I have two 15-page papers due after Thanksgiving, and I'm starting to experience some procrastination anxiety. I'm far more behind than I should be. More than once over the past several weeks I have seriously questioned my state of mind when I decided it would be "fun" to give up my well-earned freedom and dive back into school again.
I. Hate. Research. Papers.
Not only do I hate them, but I think they're a major flaw of the education system. As an English major undergrad, I wrote my fair share of papers (though I brilliantly maneuvered my schedule so that somehow the longest research paper I ever had to write was 12 pages long, and that was for my senior capstone class).
My sole complaint of my academic experience has centered on the focus the system puts on research. Research is all well and good if you plan to get a PhD in some obscure subject, but for us normal people, I never saw the value in it.

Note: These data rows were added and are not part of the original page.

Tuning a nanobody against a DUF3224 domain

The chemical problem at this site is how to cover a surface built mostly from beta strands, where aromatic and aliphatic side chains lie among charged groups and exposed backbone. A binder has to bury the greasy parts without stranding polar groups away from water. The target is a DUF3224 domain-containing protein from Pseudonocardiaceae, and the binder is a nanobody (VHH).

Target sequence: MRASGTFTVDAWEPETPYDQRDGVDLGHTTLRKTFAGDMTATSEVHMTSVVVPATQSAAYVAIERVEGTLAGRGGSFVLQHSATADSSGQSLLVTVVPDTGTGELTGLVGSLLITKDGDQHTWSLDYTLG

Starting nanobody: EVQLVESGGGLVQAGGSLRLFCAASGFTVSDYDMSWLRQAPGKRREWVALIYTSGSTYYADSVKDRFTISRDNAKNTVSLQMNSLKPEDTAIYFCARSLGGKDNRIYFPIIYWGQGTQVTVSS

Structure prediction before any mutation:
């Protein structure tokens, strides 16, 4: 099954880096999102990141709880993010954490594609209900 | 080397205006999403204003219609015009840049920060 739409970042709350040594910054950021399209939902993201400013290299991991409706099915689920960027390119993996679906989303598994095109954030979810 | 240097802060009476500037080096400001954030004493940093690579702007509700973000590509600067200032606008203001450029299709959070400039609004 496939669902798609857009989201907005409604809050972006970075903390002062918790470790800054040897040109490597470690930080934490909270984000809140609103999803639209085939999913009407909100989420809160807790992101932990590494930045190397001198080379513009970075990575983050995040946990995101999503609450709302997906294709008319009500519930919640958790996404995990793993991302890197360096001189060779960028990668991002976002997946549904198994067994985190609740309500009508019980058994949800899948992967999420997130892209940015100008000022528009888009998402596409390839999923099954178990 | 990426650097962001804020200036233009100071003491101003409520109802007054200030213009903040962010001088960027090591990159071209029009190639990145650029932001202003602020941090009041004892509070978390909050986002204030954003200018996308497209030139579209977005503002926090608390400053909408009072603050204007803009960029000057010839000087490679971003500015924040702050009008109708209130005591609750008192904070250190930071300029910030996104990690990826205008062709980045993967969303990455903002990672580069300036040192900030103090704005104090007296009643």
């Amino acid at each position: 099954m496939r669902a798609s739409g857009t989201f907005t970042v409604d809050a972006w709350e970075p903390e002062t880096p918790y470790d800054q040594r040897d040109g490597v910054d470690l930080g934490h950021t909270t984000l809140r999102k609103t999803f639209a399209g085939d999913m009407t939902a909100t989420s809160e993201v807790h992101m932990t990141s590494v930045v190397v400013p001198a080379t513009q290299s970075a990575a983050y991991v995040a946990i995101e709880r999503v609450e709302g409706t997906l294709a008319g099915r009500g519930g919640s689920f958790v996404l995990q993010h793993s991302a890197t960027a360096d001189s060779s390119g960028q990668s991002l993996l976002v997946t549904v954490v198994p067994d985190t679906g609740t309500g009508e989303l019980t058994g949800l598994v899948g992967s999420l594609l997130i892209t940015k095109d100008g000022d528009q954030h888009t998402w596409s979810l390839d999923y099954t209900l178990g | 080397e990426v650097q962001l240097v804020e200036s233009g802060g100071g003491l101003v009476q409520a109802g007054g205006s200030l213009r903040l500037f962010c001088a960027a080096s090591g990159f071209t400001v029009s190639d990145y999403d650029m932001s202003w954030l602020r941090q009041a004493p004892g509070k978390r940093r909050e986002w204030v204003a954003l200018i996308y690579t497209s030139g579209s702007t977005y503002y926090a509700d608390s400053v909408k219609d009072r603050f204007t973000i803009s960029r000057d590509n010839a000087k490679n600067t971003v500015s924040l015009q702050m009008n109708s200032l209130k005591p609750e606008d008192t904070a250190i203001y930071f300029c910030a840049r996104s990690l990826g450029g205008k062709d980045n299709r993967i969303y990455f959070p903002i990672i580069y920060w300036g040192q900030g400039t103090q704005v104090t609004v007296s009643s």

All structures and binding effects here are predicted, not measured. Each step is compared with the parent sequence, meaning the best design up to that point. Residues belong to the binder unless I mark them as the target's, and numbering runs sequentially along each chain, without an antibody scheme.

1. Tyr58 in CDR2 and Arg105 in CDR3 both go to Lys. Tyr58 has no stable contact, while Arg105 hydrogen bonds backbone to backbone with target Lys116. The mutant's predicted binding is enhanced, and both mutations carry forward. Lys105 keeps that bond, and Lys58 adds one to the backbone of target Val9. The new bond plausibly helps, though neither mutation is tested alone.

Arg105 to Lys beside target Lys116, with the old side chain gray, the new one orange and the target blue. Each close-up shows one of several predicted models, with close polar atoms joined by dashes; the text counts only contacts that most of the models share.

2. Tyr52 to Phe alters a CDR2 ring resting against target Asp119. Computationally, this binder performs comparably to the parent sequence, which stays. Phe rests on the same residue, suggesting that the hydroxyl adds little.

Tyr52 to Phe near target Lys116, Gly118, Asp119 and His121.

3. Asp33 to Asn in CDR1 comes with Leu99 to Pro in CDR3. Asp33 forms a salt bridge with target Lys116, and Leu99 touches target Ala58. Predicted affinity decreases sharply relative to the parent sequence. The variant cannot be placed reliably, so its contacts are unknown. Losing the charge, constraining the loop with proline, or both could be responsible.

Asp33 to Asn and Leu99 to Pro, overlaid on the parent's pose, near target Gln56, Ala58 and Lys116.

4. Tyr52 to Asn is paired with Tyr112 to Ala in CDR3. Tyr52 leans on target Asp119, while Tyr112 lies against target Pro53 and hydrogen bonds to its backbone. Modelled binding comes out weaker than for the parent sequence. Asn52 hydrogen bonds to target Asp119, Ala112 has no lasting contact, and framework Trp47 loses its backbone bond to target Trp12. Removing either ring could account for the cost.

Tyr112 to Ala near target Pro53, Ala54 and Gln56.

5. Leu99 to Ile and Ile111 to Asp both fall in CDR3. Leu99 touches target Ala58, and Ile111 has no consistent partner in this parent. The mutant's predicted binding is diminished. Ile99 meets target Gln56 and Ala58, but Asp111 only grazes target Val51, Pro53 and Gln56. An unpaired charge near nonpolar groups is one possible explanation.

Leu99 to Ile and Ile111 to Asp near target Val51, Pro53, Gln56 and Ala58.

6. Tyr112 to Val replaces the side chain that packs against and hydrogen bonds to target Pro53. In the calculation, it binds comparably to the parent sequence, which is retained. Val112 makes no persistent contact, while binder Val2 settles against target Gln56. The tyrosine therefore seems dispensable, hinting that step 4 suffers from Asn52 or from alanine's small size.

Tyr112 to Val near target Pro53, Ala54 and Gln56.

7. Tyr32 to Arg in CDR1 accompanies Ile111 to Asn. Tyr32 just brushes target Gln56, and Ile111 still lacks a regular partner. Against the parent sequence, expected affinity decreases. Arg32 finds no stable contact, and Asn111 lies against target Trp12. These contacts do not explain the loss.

There are several reasons for this. First is that parameters (number of pages and scholarly sources) and MLA style got way too much attention. I always felt that teachers were discouraging me from using my own brain because unless I had "evidence" from some faceless scholar to back up each of my arguments, they would tell me my paper was lacking in some way. I wasted so much time trying to get MLA citations right, and teachers wasted even more time emphasizing the importance of italicizing book titles and enclosing journal articles in quotation marks. I've also always had a hard time meeting the minimum page requirement; I am a very concise thinker, and therefore writer, and it really bugs me that I get punished for having the ability to say something in 20 words instead of 100.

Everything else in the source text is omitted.